For L.A. shoe designers, the world’s at their feet
LOS ANGELES is the international capital of the red carpet event and has plenty of designers peddling sumptuous evening wear. But as far as footwear goes, the city probably has been best known for skate shoes, sneakers and flip-flops.
Until now, anyway. In what can only be described as one of those “great minds think alike” moments, a clutch of Los Angeles-based designers have recently unveiled shoe lines, hoping to compete with the likes of Tod’s, Roger Vivier, Stuart Weitzman and other top-selling names. They might be hopping on a plane to Italy a dozen times a year to oversee production and materials or drawing their inspiration from sources as diverse as local farmers markets and star-studded movie premieres.
Some designers, like Joe Ponce, who founded the 2-season-old Velvet Angels fashion and accessories line, billboard the fact they are based in L.A., with styles in the footwear collection named after Los Angeles watering holes (think “Chateau Marmont” and “Sky Bar”). In other cases, the L.A. connection is much more nuanced; Jerome Chouinard-Rousseau, whose eponymous line hit stores in July, says the relative “calm and comfort” of this city allows him to cull his ideas from everywhere else and then refine them here.
“I don’t think it matters if you start a shoe collection out of Milwaukee, New York, Milan or Kansas,” said Mike Gonzalez, co-owner of the Mike & Chris fashion and accessory line, which produced a small debut shoe collection for this fall but is doing a more comprehensive 16 styles for next spring. “For us, because the line is made in Italy, it’s about the brand being international in its own right.”
Many of the new lines linger at the high end of the market. With prices topping $1,500, the shoes are often made by the same Italian factories that produce for the blue-chip design names. And designers say that retailers have been very open to them; local boutiques, especially, want to support homegrown designers. The new offerings are available at prime local boutiques such as Diavolina, Intermix and Fred Segal Feet, as well as in specialty stores across the country and in prestige department stores worldwide.
The success of the new labels is encouraging. Ponce, who used to design for Gwen Stefani’s L.A.M.B. line, is adding a handbag collection next year, coordinating bags and shoes “like they do in Europe,” he said. “Girls are definitely dressing more stylishly.”
And Gonzalez said shoes are a crucial component for a company hoping to have a comprehensive “lifestyle” brand.
“Most people believe that innovation comes from New York or Europe,” said Cherise Angelle, who co-founded the new Omelle shoe line with friend and business partner Nicole LaFave.

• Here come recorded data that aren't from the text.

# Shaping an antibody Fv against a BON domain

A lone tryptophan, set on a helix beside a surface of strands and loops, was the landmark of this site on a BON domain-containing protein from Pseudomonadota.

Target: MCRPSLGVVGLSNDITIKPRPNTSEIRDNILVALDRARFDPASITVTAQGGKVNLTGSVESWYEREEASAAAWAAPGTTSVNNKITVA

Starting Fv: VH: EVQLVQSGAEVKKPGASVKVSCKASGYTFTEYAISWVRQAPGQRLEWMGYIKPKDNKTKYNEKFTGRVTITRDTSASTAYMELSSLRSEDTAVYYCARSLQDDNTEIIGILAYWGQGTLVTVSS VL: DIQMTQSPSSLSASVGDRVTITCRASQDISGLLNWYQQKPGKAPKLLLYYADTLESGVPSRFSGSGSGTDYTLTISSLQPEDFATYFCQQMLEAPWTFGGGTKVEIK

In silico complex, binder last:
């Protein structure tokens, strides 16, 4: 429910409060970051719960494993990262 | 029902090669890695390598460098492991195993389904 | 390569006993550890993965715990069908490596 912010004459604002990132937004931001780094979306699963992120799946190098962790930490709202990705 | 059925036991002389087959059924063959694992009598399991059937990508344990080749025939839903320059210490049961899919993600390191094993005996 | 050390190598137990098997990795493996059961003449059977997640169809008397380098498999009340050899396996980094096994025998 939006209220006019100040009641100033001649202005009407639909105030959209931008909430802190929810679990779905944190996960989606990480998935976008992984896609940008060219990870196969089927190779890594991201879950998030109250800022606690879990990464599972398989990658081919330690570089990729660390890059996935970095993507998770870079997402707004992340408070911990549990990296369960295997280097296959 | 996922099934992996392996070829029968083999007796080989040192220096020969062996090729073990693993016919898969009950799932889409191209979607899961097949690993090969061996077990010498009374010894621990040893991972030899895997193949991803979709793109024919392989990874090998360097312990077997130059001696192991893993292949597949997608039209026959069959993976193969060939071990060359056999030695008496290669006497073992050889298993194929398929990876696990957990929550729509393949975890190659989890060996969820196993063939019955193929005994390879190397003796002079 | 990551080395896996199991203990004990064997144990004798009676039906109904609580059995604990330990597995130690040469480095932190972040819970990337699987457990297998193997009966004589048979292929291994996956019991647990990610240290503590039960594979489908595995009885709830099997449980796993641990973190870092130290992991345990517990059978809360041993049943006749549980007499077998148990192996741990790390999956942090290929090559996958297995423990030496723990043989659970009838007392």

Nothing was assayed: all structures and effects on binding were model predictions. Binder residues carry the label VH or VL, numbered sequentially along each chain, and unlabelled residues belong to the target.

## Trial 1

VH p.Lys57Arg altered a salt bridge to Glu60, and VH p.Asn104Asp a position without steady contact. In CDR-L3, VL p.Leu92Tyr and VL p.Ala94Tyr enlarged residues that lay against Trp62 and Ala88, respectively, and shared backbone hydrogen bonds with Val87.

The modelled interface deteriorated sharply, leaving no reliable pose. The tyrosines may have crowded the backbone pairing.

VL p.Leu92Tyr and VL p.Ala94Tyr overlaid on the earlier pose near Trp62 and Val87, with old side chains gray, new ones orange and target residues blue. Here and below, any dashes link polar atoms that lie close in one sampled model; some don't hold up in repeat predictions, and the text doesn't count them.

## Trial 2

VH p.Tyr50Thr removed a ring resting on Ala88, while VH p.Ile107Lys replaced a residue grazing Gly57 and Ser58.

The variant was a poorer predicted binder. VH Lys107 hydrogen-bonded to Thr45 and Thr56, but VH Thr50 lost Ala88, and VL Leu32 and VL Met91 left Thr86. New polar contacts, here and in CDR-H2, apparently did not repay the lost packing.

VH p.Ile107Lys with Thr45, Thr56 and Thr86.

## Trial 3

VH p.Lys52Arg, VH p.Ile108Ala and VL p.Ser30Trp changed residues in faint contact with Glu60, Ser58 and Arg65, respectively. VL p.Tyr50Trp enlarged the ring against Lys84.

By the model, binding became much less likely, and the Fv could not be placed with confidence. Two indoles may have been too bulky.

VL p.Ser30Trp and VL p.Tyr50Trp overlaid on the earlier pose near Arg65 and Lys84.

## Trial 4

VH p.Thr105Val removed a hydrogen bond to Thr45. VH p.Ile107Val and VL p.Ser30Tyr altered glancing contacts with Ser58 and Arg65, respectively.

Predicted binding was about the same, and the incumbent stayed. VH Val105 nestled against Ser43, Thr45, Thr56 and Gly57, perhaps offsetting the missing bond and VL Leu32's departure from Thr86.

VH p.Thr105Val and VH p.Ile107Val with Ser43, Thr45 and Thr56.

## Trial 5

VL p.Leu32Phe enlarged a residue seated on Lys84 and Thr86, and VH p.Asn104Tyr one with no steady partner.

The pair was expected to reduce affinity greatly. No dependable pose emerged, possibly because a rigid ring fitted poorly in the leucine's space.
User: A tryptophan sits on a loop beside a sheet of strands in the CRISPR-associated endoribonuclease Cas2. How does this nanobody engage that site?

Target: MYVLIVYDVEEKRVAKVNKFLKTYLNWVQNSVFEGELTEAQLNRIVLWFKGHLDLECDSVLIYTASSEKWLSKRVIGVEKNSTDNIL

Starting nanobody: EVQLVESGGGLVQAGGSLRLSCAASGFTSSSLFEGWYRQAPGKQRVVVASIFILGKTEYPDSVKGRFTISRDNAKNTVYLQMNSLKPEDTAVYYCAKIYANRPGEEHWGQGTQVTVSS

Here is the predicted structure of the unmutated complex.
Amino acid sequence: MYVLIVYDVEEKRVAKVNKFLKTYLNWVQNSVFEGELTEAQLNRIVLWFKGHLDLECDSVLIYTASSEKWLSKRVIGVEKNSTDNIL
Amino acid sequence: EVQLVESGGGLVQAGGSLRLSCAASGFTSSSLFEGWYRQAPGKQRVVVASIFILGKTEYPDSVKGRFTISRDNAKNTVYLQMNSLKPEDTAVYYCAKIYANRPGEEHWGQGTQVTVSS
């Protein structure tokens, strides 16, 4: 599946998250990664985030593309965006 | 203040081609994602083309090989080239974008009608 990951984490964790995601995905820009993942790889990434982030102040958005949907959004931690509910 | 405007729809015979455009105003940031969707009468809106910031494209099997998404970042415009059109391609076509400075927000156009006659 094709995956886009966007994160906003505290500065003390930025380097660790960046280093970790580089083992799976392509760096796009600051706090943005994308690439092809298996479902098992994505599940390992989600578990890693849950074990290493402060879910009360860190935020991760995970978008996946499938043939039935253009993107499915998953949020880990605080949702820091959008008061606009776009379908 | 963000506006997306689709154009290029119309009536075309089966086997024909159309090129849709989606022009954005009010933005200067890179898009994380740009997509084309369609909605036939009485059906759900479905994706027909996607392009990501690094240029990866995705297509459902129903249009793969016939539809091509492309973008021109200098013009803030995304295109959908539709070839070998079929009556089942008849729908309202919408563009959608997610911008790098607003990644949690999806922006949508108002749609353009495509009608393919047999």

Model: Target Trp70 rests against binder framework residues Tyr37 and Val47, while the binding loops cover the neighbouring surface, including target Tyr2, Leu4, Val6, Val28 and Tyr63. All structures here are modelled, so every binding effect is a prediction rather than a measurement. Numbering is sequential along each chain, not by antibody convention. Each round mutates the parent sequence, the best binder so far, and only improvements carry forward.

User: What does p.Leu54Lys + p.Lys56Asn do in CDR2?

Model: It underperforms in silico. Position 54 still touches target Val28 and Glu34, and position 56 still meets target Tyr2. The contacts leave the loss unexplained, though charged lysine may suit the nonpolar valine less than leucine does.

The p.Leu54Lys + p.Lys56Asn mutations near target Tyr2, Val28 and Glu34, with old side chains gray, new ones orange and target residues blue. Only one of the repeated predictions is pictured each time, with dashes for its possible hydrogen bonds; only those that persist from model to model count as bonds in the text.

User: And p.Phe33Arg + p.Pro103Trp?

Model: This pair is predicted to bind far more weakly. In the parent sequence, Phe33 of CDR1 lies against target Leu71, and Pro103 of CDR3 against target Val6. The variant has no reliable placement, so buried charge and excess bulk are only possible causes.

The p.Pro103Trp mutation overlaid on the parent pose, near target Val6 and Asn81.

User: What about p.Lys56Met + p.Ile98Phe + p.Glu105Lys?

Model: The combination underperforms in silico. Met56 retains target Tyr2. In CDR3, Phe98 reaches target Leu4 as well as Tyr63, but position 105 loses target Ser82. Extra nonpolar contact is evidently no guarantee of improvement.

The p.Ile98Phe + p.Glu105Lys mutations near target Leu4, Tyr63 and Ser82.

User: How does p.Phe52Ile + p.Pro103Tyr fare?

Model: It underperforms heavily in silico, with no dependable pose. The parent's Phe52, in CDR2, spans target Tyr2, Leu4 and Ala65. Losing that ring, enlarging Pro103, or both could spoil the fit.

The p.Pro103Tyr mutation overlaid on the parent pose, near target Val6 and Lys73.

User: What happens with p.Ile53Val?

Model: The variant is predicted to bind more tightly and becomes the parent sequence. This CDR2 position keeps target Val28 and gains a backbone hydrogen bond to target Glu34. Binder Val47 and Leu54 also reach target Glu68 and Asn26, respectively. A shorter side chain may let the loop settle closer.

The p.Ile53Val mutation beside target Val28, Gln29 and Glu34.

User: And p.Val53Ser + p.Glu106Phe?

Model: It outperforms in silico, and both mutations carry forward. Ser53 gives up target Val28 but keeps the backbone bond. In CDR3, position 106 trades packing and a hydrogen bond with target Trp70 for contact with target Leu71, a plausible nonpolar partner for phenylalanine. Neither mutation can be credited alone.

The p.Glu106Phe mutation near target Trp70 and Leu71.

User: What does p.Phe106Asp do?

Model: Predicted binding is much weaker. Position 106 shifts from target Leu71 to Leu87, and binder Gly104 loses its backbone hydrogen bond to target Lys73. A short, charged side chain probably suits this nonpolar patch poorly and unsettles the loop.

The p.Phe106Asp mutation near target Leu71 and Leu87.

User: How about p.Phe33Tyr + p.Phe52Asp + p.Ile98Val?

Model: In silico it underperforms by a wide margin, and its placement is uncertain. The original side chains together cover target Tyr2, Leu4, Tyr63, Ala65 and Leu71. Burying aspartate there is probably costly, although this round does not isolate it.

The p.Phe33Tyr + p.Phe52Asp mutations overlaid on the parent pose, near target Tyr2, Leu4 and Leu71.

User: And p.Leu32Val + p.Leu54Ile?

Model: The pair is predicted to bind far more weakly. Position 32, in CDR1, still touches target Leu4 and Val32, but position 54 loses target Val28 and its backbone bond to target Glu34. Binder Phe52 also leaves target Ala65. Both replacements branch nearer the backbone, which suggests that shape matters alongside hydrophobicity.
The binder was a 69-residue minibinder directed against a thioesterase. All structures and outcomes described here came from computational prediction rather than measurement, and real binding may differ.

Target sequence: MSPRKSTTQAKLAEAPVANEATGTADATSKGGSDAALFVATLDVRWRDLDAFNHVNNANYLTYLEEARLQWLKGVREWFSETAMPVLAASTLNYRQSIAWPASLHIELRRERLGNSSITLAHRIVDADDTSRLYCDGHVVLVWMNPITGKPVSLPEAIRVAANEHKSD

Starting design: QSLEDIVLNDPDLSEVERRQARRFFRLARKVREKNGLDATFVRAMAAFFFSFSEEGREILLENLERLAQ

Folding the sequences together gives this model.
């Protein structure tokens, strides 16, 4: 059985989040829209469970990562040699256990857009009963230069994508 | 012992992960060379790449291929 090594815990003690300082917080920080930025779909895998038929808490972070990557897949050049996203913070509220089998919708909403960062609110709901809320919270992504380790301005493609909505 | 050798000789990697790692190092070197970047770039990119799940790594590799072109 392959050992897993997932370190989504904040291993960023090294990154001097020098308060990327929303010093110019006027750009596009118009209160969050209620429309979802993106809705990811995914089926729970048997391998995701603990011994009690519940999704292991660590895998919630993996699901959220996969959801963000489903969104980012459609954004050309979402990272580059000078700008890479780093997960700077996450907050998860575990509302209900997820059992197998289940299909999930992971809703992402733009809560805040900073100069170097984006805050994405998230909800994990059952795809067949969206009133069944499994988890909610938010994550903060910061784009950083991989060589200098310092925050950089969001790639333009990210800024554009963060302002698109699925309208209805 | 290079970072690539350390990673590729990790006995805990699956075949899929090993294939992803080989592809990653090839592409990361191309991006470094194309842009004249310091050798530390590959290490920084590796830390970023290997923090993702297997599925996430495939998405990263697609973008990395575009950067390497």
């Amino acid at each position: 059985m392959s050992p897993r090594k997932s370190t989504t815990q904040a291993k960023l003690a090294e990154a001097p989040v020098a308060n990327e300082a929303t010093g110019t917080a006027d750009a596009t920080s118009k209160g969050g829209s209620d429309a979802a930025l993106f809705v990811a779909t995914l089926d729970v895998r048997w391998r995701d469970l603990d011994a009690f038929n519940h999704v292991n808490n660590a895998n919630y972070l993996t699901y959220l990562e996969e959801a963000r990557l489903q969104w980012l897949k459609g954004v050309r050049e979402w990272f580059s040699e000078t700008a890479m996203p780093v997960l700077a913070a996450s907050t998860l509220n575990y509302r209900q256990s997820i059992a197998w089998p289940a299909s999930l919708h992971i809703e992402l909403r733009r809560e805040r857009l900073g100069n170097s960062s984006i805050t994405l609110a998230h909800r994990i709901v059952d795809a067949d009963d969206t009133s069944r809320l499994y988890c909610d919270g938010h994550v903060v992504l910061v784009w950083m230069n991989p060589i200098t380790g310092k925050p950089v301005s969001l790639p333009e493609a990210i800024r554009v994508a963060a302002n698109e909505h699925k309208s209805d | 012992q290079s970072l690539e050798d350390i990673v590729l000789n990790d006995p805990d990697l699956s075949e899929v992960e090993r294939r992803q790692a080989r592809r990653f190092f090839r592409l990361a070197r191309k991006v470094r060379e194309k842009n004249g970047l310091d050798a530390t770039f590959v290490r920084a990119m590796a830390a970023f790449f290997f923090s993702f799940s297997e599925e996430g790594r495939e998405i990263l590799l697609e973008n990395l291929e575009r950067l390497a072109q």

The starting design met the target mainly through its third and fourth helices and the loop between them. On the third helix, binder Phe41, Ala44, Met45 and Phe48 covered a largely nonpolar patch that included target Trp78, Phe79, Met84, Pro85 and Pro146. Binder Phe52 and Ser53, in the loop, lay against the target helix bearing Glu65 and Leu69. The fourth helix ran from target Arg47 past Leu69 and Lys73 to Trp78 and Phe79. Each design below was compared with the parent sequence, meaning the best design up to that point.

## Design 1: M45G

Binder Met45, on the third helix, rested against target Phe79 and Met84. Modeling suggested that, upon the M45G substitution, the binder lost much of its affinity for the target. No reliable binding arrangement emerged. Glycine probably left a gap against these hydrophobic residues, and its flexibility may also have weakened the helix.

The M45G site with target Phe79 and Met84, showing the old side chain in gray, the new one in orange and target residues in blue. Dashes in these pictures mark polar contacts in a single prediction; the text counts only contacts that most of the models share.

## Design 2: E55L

The collection -- heavy on geometric shapes and solid colors -- hits stores early next year. “But to me, it’s funny that there aren’t more shoe designers coming out of here given that FIDM offers a great program for footwear design,” she said, referring to L.A.'s Fashion Institute of Design and Merchandising.
LaFave agreed. “In Los Angeles, we don’t have to deal with this gigantic industry, but we still have that upcoming fashion industry vibe that is young and growing.”
Brandon Day, co-founder of the Los Feliz-based Generic Man line, which began a decade ago as a collection of hybrid streetwear, said that to him and co-founder Kevin Carney, a shoe line seemed almost the next logical step.
“We were getting older and coming out of the whole street and surf area, and started thinking about what it means to be an adult in L.A. today,” Day said. “We realized we couldn’t always wear a baseball hat and a T-shirt with graphics on it.”
The duo moved to Milan, Italy, for six months to formulate their shoe line, which launched with a men’s collection in fall 2007 and is adding a full women’s line for fall 2009.
“There are no logos, nothing very trendy,” Day said. “We wanted to hit a Milan luxury elegance coming from our base in Los Angeles, which makes it all much more casual.”
And on the other end of the scale, the inherent glamour of life in the city can also affect the aesthetics of new shoe lines.
“You can’t quite avoid that when going around Los Angeles,” Chouinard-Rousseau said. “Here, every night girls dress like it’s a special occasion.”